HomeWorldVox leader says election results "are very bad news"

Vox leader says election results “are very bad news”

The Vox (extreme right) candidate for the presidency of the Spanish government, Santiago Abascal, described Sunday’s election results as “very bad news for many Spaniards”, pointing to the “manipulated” polls that led to the demobilization.

The conservatives of the Popular Party (PP), led by Alberto Núñez Feijóo, won the legislative elections on Sunday in Spain, but without achieving an absolute majority with Vox, according to the provisional results released by the Government.

In his speech after the announcement of the results, Abascal congratulated Feijóo, at the same time that he blamed him for the result of the Socialists, who reinforced their vote.

“Feijóo won the elections as he wanted. And he did it by not depending on Vox as he also wanted.
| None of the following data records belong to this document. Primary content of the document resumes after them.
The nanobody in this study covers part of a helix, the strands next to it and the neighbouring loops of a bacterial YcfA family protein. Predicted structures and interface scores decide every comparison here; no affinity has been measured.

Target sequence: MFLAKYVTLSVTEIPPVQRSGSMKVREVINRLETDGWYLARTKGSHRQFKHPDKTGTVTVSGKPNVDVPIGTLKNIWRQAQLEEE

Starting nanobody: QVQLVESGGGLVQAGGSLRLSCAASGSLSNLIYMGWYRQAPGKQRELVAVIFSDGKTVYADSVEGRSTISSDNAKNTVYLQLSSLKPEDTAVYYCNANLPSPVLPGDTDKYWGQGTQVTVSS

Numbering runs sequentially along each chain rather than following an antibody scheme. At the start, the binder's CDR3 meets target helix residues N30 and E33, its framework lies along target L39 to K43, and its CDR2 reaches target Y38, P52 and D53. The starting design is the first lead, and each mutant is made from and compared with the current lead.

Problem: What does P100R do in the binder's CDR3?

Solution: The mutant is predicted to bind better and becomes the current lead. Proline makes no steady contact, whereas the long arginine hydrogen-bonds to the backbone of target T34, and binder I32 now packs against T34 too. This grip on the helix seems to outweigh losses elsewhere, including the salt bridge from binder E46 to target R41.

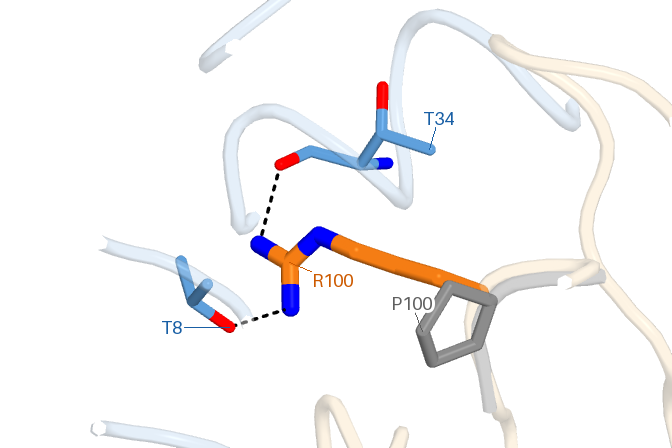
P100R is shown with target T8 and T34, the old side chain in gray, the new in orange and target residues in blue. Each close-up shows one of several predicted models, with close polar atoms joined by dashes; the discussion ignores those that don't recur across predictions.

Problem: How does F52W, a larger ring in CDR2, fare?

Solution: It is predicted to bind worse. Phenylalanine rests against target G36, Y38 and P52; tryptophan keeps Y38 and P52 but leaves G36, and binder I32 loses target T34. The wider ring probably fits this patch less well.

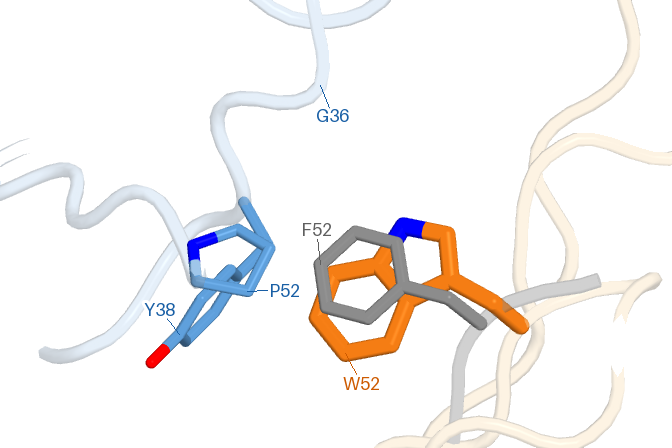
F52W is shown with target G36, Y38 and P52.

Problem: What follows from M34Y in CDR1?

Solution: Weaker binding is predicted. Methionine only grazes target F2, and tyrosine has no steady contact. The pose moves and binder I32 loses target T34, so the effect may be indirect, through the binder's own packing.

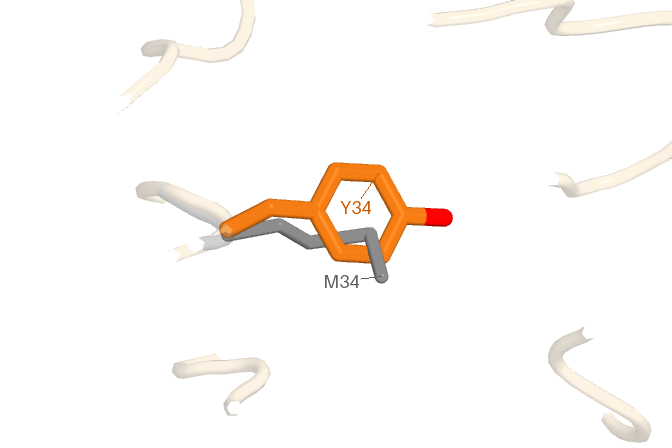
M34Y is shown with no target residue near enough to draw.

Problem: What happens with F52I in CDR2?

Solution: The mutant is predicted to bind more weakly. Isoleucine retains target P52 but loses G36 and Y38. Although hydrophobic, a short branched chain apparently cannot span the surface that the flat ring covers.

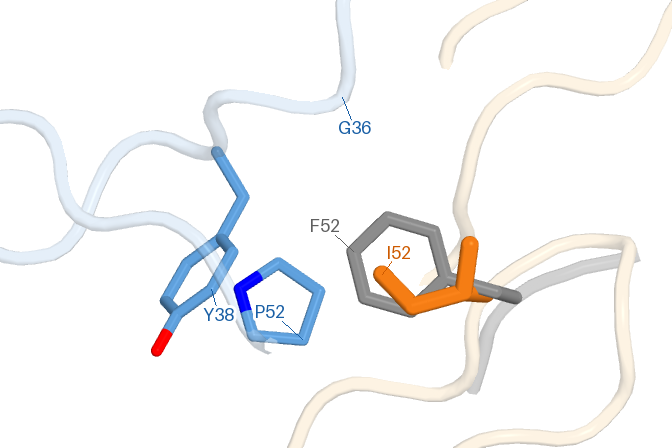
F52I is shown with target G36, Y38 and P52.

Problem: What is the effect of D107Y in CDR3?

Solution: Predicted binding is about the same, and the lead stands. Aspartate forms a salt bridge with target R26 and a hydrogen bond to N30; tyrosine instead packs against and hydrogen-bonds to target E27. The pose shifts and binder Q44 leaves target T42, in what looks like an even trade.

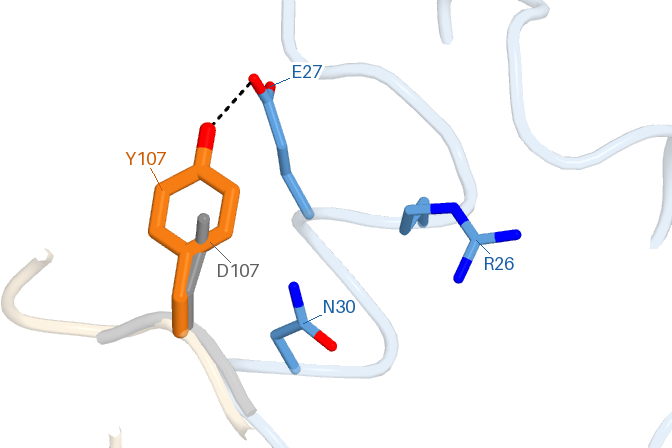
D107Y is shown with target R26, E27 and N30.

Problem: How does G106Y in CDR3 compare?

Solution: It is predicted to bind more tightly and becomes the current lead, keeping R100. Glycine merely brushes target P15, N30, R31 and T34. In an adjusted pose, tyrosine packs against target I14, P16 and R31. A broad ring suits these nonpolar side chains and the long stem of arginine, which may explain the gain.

We imagine, therefore, that he will maintain the offer “to the Spanish Socialist Workers’ Party (PSOE) to govern.

“That offer that the Socialist Party made throughout the campaign and that is behind the laundering of the four years of the Pedro Sánchez government,” continued Abascal.

Today’s results, he added, “are very bad news for many Spaniards”, because even if the PSOE leader lost the elections, “he could block an investiture and, worse still, Pedro Sánchez could be invested even with the support of communism, coup separatism and terrorism”.

And, he added, “now with more capacity for blackmail than in the previous legislature.”

When justifying the results of Vox, he accused the polls of having been manipulated.

“We were there throughout the campaign to warn of the danger of clearly manipulated polls,” he accused, noting that “they led some to sell the bear’s skin before hunting it.”

The consequence was “clear”, that is, “demobilization”, he pointed out.

The president of Vox also asserted that he is prepared to exercise the opposition and also for the repetition of the elections.

The PP, with 136 deputies, and Vox, with 33, only managed to add 169 deputies to parliament, leaving seven of the 176 necessary for an absolute majority.

The PSOE, with 122 deputies, and Somar, with 31, total 153 seats in parliament and may have more deputies than the right with the allies of the last legislature.

According to the provisional results, the PP had 32.96%, compared to 31.73% of the Socialists of the PSOE, currently in power Pedro Sánchez.

Vox remained the third political force, but lost 19 deputies compared to 2019, remaining with 33 (12.39%).

Somar, which is a member of far-left parties that were part of United We Can, elected 31 deputies with 12.30% of the votes counted.